Kevin Lewis

Personal information
- Born: 10 July 1993 (age 32) Ottumwa, Iowa, U.S.

Sport
- Country: United States
- Events: Marathon, half marathon, 10,000 meters
- College team: University of Iowa
- Team: Minnesota Distance Elite

Achievements and titles
- Personal bests: Marathon: 2:12:02 Half marathon: 1:02:48 10,000 meters: 28:32

= Kevin Lewis (runner) =

American distance runner (born 1993)

Kevin Lewis is an American distance runner. He ran track and cross country at the University of Iowa before joining Minnesota Distance Elite to continue his career. Lewis competed at the U.S. Olympic Trials marathon in 2020 and 2024.

==Early life==
Lewis grew up in Ottumwa, Iowa and attended Ottumwa High School. There he won Iowa state titles in cross country, the 1,600 meters, and 3,200 meters. His best time of 9:05.58 in the 3,200 meters broke the state record which had stood for 38 years. He was named the Iowa Gatorade Player of the Year for Track and Field in 2011. Lewis also excelled academically as he was named the valedictorian of his graduating class.

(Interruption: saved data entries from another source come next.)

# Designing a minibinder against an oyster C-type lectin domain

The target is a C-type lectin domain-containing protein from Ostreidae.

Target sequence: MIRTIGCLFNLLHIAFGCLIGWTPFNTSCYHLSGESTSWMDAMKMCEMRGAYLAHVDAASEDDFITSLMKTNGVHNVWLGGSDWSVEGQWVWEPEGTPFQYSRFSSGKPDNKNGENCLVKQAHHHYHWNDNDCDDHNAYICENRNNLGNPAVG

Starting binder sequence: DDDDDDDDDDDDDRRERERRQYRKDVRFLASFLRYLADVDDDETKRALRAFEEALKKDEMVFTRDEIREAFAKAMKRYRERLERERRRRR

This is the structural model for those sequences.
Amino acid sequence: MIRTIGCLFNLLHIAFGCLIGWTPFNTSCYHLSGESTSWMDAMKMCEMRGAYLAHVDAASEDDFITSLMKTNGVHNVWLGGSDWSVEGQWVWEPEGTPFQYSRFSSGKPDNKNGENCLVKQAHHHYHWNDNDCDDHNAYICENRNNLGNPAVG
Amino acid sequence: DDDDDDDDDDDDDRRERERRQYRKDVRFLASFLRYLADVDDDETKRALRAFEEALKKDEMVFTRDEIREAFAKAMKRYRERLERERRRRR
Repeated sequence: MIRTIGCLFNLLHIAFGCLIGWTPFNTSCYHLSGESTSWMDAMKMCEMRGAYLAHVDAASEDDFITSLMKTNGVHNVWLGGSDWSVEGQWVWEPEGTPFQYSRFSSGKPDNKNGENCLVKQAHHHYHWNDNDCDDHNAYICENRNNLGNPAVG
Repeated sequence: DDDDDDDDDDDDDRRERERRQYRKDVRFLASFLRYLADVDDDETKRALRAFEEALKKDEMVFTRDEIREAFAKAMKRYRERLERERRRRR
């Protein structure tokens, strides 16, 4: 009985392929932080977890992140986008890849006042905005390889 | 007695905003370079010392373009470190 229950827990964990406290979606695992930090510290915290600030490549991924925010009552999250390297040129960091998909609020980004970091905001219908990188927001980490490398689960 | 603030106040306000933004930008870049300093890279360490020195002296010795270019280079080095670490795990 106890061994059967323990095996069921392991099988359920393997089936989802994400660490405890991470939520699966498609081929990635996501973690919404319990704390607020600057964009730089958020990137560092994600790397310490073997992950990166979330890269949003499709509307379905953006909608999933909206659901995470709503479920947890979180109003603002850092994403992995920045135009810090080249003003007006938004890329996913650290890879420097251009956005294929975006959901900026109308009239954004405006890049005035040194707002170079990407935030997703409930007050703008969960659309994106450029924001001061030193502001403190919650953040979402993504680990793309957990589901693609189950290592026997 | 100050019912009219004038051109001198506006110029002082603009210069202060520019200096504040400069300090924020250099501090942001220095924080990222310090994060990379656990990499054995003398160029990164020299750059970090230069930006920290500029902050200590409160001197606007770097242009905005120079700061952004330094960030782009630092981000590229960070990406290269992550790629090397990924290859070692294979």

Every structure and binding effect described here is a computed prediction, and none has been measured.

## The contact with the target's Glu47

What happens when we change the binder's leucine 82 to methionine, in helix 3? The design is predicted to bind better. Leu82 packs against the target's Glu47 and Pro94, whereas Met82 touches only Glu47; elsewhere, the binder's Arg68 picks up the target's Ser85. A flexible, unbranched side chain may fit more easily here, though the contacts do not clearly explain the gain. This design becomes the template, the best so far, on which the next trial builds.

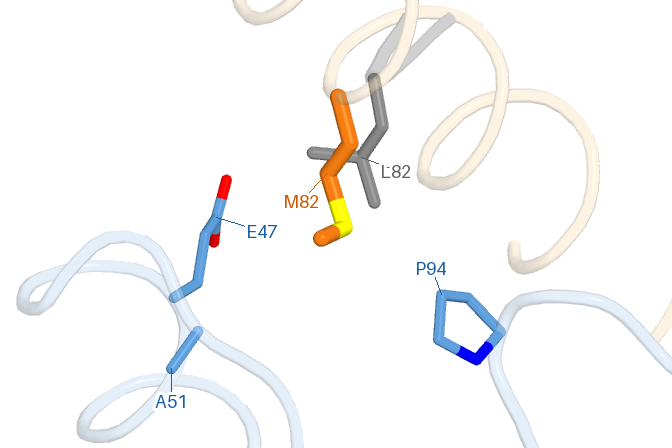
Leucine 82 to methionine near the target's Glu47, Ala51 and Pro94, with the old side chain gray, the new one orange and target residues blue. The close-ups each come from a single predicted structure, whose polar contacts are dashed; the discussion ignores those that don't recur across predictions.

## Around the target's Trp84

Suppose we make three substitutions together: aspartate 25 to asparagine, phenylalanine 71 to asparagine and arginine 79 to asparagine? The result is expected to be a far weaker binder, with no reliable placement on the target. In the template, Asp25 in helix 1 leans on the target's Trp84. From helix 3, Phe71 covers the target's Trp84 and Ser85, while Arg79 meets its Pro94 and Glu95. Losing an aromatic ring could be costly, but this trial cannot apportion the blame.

Lewis continued his running career at the University of Iowa. He earned All-Big 10 honors in cross country and was a second team All-American in the 5,000 meters indoors. Lewis's best time of 13:43.70 in the 5,000 meters broke the Iowa Hawkeyes record for the event. At Iowa, Lewis earned an engineering degree and was roommates with mid-distance runner Eric Sowinski.

==Career==
After graduating in 2015, Lewis initially ran between 50 and 80 miles per week while working in software development. He joined the Minnesota Distance Elite team in 2016 and increased his weekly mileage to 90–100, which led to national-class results. Lewis ran 28:56 for 10,000 meters in June 2017, which qualified him for the USA Championships where he placed 20th.

In 2018, Lewis dropped his 10,000 meter time to 28:32 and finished 13th at the USA Championship. Shortly thereafter he won the Ames Midnight Madness 10k on the roads in a time of 30:33.

Lewis moved up in distance in 2019, clocking a 1:03:55 half marathon in Houston, which qualified him for the 2020 United States Olympic Trials (marathon). On the track, Lewis again made it to the USA Championship for 10,000 meters and placed 19th. In the fall he finished fifth at the Indianapolis Monumental Half Marathon.

In his debut marathon at the 2020 Olympic Trials in Atlanta, Lewis took 39th of 235 men in a time of 2:17:36. At the end of 2020, Lewis recorded his best marathon time of 2:12:02 at the Marathon Project event in Arizona.

In 2021, Lewis placed 21st at the New York City Marathon in a time of 2:22:39. The following spring he placed in the top 10 at Grandma%27s Marathon in Duluth, Minnesota with a time of 2:13:48. This result qualified Lewis for the 2024 United States Olympic trials (marathon). He also recorded a sixth place finish at the 2022 Los Angeles Marathon, ahead of notable competitors such as Fernando Cabada and Chad Beyer.

Lewis placed in the top 25 at the 2024 Houston Half Marathon with a time of 1:03:48. At the 2024 Olympic Trials Marathon in Orlando, Lewis finished 144th of 200 men in a time of 2:36:34.

Lewis qualified for his third U.S. Olympic Trials by running 2:15:06 at the 2025 California International Marathon.

==Personal==
As of 2024, Lewis lives in Richfield, Minnesota and works in software development.